CRISPR gene editing works by precisely cutting DNA strands and then letting natural DNA processes take over to repair the break. This strategy means that specific parts of the DNA can be removed, added or changed with high specificity, which is important when working with highly complex building blocks of living organisms.
Previously, the two teams had determined that by combining LASER-ART with CRISPR gene-editing technology, HIV could be removed from the genome of live, humanized HIV-infected mice. When a test animal is “humanized,” it means that it has been grafted with a small portion of human DNA or human tissue, such as a tumor, to better research treatments and interventions for human problems in animal models prior to human clinical trials.
In this previous study, first revealed in 2019, researchers were able to cure a few mice. However, the fact that only a few of the mice recovered meant that researchers didn’t know if it was a fluke or not.
Another problem: Despite being able to eliminate HIV in the mice’s tissues, the researchers found that it could still resurface, similar to how people who have been on regular antiretroviral therapy but then stop treatment, will experience a rebound infection.
To figure out how to stop rebound infections, researchers turned to the few isolated cases where HIV was eliminated in humans.
Then the new focus on the receptor CCR5 entered the game plan.
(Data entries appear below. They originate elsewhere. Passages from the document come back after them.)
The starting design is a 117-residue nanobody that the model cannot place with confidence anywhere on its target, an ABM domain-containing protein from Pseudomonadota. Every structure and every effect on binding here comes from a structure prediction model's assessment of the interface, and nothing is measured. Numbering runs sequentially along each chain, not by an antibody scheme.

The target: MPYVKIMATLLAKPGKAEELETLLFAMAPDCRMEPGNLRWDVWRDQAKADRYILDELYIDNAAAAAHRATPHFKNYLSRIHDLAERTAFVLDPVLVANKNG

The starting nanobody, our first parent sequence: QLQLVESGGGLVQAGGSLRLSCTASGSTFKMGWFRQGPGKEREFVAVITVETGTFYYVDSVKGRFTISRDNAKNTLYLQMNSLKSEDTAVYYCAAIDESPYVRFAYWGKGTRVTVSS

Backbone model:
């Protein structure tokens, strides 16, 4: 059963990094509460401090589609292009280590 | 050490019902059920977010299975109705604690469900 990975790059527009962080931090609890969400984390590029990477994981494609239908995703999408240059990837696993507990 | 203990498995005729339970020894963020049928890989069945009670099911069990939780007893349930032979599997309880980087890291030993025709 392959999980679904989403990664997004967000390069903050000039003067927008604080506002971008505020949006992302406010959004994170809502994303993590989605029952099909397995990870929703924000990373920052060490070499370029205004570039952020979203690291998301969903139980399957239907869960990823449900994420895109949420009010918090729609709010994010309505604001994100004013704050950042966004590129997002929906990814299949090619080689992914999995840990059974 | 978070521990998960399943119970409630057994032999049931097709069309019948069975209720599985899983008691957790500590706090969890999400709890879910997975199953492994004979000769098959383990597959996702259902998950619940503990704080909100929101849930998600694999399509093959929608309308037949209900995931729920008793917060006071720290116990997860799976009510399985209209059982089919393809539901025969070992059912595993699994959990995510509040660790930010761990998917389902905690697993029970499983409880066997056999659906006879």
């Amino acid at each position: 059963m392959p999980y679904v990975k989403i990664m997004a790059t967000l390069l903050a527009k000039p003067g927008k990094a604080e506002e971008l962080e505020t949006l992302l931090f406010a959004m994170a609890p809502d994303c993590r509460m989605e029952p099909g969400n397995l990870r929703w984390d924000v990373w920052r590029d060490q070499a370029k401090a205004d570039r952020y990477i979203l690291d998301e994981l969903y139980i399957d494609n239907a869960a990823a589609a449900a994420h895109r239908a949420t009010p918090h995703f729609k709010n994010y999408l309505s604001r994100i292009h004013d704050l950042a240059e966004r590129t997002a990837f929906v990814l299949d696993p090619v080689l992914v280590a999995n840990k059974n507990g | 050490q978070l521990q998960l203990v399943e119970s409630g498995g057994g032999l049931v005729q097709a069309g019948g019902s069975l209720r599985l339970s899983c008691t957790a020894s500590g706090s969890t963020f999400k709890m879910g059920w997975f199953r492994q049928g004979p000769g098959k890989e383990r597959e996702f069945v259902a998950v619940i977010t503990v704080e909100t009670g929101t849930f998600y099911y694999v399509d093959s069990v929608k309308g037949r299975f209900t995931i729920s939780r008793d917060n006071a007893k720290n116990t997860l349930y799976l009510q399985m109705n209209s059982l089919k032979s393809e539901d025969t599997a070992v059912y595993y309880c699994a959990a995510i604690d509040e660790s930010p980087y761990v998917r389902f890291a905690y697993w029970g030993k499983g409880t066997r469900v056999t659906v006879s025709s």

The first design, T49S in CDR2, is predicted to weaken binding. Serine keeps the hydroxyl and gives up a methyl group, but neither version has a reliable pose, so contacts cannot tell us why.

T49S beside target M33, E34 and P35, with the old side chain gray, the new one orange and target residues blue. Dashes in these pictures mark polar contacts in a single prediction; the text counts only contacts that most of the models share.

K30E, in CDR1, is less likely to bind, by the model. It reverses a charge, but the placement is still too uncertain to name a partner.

“The idea of conflating the excision of HIV-1 DNA with the inactivation of CCR5 using gene editing technology builds on observations of reported cures in human HIV patients,” Khalili said.
“In the few cases of HIV cure in humans, the patients underwent bone marrow transplantation for leukemia, and the donor cells used carried inactivating CCR5 mutations.”
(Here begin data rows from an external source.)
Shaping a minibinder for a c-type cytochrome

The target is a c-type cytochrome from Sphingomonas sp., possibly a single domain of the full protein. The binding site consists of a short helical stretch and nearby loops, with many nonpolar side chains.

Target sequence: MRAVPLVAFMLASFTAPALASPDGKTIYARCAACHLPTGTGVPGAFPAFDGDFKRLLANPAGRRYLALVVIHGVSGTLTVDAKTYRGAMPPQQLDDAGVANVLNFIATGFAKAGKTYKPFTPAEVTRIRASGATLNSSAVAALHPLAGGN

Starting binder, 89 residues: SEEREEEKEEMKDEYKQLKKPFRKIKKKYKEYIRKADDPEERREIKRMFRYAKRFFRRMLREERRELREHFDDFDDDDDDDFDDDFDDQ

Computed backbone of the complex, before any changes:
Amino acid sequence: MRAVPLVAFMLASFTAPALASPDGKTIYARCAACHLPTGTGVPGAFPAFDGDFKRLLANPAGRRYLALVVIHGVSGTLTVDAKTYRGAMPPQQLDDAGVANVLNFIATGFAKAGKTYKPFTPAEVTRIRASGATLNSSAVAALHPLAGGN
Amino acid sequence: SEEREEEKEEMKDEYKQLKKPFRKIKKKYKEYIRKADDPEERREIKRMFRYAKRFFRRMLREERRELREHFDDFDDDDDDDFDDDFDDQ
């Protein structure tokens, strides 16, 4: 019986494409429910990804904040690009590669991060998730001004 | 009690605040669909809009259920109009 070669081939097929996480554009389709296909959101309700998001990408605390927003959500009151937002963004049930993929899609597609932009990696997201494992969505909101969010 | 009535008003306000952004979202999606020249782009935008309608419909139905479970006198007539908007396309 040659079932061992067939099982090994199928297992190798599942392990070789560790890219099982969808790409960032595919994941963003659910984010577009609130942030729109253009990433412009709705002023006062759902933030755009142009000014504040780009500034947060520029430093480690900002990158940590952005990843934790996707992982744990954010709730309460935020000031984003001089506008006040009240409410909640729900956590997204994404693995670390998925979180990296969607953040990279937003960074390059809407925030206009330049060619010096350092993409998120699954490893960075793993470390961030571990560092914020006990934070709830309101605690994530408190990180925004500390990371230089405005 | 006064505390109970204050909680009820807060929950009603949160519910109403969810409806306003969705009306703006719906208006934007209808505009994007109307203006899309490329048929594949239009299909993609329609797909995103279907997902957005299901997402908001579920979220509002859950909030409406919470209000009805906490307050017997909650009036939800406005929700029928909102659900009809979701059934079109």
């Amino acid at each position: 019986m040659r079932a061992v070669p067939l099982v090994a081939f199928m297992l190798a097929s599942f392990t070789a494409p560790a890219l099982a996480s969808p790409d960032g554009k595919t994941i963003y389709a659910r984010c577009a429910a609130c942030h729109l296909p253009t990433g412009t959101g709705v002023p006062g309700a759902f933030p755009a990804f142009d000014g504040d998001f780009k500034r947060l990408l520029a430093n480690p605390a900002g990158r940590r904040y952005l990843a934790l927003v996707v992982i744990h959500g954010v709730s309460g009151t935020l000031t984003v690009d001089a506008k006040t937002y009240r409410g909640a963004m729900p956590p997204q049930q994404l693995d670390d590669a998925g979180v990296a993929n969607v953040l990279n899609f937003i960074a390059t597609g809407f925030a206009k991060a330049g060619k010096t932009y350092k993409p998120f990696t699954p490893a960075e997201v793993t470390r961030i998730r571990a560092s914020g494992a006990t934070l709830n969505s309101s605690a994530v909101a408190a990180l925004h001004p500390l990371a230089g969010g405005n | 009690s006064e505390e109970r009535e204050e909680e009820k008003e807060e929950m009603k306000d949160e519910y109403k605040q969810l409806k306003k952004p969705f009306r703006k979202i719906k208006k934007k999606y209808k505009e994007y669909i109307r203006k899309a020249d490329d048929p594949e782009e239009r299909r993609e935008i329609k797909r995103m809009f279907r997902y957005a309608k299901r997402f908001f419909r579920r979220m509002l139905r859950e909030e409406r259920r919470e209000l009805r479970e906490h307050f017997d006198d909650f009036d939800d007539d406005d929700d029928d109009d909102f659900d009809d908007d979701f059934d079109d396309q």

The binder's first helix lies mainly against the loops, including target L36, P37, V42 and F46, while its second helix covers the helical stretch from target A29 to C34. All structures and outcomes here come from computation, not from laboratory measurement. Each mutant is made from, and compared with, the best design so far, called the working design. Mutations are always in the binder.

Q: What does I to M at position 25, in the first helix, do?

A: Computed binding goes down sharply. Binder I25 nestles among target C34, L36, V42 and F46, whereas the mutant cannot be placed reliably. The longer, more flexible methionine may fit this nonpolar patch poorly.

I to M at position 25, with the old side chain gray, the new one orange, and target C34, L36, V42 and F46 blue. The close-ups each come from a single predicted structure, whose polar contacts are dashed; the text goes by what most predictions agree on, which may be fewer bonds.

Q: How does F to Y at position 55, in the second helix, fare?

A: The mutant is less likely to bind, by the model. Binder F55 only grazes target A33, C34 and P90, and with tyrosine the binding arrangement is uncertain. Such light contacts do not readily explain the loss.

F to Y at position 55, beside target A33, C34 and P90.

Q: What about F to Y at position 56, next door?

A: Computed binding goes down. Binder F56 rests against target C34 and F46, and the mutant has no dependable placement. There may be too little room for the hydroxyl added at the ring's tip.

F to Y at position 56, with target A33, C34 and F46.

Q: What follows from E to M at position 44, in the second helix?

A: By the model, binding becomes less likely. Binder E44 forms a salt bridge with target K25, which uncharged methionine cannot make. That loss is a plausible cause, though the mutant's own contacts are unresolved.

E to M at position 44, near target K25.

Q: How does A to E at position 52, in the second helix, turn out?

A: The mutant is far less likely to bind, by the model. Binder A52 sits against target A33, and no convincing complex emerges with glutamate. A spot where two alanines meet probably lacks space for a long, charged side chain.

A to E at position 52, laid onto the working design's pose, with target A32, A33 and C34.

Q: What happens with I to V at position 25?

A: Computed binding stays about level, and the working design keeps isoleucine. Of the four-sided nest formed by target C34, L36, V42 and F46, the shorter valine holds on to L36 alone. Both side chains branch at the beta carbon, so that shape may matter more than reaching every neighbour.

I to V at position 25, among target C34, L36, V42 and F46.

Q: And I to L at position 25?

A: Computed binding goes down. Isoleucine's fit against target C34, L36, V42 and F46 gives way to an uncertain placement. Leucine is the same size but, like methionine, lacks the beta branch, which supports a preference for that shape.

Researchers decided to modify the CRISPR technology in combination with LASER ART to target two things at once – the virus and the receptor – in hopes of permanently removing the virus.
“We hypothesized that the loss of the virus’s receptor, CCR5, is important for permanently eliminating HIV infection,” Khalili explains in the release.
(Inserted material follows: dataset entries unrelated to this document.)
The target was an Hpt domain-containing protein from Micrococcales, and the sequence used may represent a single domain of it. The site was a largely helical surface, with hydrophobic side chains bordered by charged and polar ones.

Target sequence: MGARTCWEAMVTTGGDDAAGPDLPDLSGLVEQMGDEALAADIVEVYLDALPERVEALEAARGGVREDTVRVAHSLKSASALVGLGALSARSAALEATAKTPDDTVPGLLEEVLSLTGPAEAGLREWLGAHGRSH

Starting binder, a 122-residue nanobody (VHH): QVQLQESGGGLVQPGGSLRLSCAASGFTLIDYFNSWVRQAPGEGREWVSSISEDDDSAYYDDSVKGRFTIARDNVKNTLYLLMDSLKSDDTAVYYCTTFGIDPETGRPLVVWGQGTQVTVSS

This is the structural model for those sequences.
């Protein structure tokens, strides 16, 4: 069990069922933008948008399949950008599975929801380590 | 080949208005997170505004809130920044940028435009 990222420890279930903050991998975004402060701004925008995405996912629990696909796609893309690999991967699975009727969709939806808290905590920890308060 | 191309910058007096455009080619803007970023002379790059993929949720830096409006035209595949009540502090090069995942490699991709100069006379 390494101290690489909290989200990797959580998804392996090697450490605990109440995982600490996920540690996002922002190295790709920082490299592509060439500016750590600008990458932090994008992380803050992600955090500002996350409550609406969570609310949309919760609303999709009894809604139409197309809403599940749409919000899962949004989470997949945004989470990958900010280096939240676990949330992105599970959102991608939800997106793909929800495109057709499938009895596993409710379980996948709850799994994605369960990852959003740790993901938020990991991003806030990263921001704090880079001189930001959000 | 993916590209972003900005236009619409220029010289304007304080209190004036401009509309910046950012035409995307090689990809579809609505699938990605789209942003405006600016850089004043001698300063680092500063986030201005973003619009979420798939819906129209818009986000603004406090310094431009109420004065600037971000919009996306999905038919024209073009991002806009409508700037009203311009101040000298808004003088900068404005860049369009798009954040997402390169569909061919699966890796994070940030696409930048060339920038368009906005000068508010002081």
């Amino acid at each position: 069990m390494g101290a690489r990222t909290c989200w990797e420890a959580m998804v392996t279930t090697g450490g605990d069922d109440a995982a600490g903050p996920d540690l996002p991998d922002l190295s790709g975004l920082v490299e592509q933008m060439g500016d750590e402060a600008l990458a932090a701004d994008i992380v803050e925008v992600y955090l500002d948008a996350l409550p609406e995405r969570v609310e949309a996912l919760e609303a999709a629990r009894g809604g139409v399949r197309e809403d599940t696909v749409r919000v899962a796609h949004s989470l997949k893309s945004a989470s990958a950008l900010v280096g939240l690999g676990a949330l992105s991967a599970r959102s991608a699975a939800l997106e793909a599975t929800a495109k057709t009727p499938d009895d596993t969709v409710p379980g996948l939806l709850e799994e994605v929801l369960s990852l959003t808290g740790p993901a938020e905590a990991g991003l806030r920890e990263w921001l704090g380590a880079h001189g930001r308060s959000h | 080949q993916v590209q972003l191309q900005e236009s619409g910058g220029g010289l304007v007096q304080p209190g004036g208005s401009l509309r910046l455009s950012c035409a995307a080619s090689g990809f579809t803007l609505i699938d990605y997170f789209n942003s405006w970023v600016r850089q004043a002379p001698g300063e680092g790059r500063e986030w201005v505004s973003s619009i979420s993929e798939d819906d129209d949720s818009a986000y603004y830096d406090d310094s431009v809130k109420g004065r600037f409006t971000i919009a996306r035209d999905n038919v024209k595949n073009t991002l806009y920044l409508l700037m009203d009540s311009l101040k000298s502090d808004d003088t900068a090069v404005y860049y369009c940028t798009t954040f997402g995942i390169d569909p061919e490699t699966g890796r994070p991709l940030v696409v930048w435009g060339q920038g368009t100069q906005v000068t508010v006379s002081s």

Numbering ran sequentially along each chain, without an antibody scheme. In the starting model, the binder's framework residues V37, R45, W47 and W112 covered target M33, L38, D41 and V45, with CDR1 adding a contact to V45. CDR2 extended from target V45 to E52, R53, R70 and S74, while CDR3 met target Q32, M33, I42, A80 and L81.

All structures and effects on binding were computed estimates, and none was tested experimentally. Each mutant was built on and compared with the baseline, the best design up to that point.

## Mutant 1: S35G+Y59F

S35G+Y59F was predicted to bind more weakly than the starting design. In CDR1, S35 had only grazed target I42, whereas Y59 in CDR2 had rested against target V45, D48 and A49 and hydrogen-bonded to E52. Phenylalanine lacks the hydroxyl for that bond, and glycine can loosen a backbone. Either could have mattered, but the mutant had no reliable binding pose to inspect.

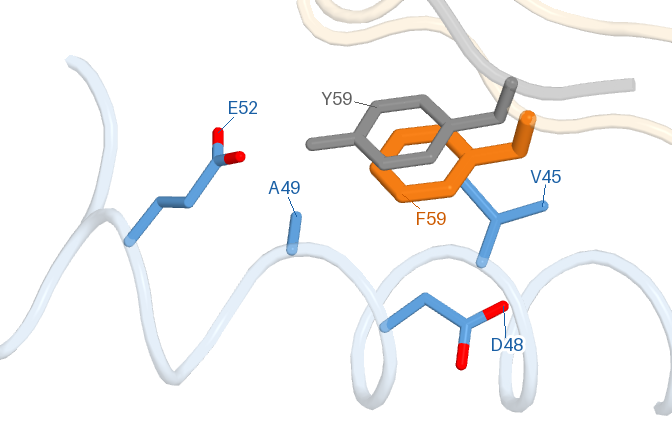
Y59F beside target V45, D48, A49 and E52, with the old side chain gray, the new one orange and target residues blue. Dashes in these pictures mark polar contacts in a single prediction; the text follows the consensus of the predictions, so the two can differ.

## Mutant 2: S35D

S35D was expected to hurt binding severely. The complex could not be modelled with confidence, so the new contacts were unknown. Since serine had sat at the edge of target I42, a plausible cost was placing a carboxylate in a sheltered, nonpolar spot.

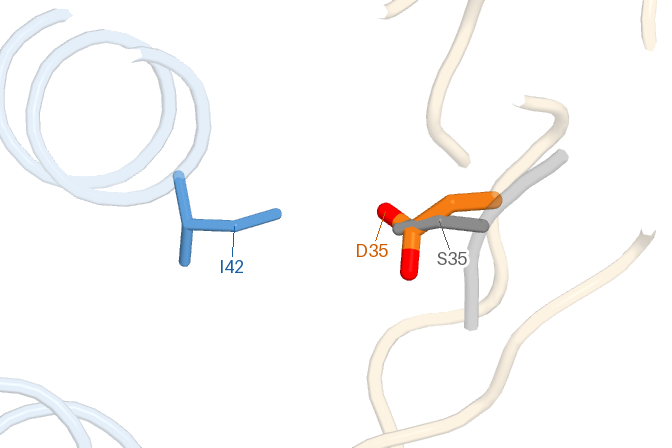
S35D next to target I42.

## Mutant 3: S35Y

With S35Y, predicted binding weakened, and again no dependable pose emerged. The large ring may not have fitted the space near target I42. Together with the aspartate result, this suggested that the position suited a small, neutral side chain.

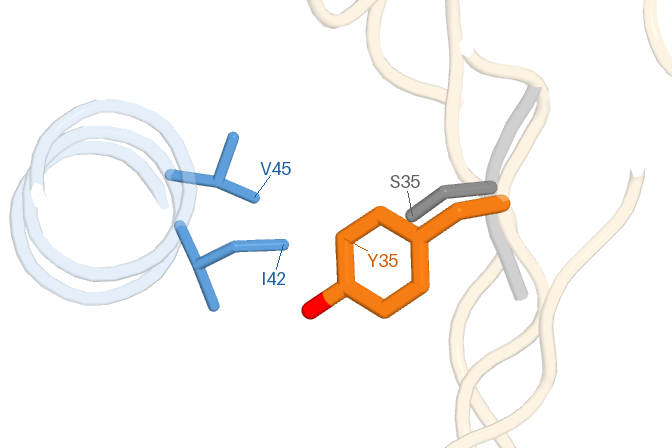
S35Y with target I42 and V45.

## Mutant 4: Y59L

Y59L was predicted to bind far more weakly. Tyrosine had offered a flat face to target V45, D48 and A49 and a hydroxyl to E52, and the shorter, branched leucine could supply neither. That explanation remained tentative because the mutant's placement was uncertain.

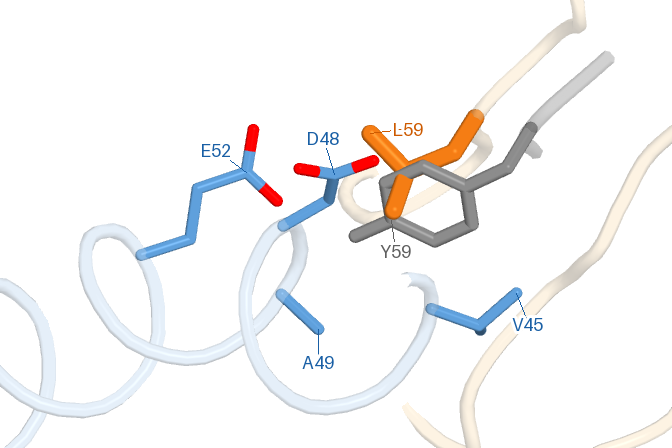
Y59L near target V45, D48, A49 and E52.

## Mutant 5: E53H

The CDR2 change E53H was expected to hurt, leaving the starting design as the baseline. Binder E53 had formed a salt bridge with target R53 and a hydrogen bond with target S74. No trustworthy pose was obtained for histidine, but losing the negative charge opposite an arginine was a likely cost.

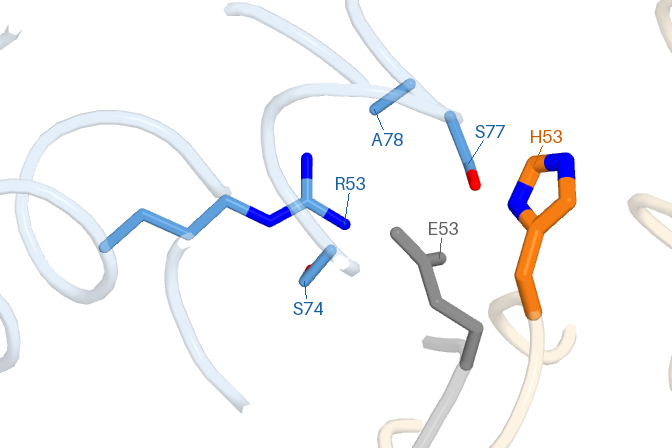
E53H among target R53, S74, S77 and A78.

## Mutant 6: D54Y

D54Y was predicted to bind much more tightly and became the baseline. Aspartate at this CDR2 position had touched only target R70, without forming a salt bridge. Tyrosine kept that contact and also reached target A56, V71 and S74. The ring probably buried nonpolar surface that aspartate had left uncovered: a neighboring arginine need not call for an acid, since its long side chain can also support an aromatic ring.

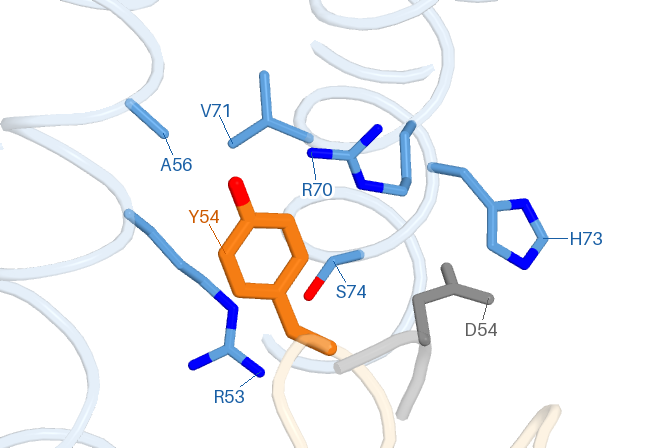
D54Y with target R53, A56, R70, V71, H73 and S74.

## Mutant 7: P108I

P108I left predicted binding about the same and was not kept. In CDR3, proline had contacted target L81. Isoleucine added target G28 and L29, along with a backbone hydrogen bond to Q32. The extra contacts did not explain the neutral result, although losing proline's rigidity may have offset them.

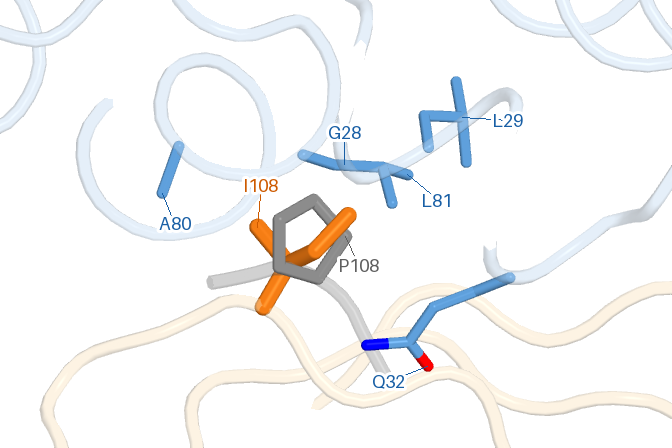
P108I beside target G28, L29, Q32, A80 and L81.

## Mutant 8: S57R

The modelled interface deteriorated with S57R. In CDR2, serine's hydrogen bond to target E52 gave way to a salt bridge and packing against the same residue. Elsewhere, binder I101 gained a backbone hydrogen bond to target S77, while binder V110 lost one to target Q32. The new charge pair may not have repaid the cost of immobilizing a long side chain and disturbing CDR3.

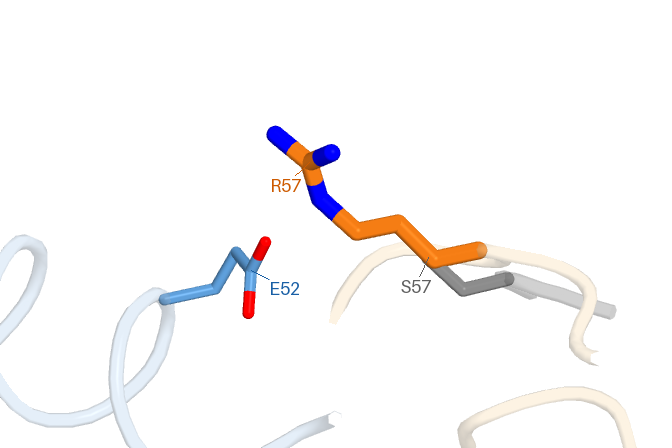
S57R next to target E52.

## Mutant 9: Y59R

They found that with this strategy they were able to suppress the virus, restore human T cells and eliminate HIV-1 replication in more than half of the mice.
This is a much larger percentage of the mouse sample compared to their previous attempts to eliminate HIV in mice. These findings, researchers say, strongly support the theory that CCR5 is a key area to target in eliminating HIV.
“We are true partners and what we have achieved here is truly spectacular,” said Gendelman in the release. “Dr. Khalili’s team generated the essential constructs for gene editing, and we then applied those constructs in our LASER-ART mouse model in Nebraska to figure out when to administer a gene-editing therapy and perform analysis. to HIV-1 excision, CCR5 inactivation and suppression of viral growth.”
They believe this dual CRISPR gene-editing strategy, which simultaneously targets those two targets, could be hugely successful in humans if refined.
And since the few human cures seen before required intensive treatment reserved for leukemia, this would be much more accessible.
“It’s a simple and relatively inexpensive approach,” Khalili said. “The type of bone marrow transplant that has brought healing to humans is reserved for patients who also have leukemia. It requires multiple rounds of radiation and is not applicable in resource-limited regions, where HIV infection is most common.”
The next step for researchers is to test the dual gene-editing strategy in non-human primates — and if that goes well, human trials could be in the offing.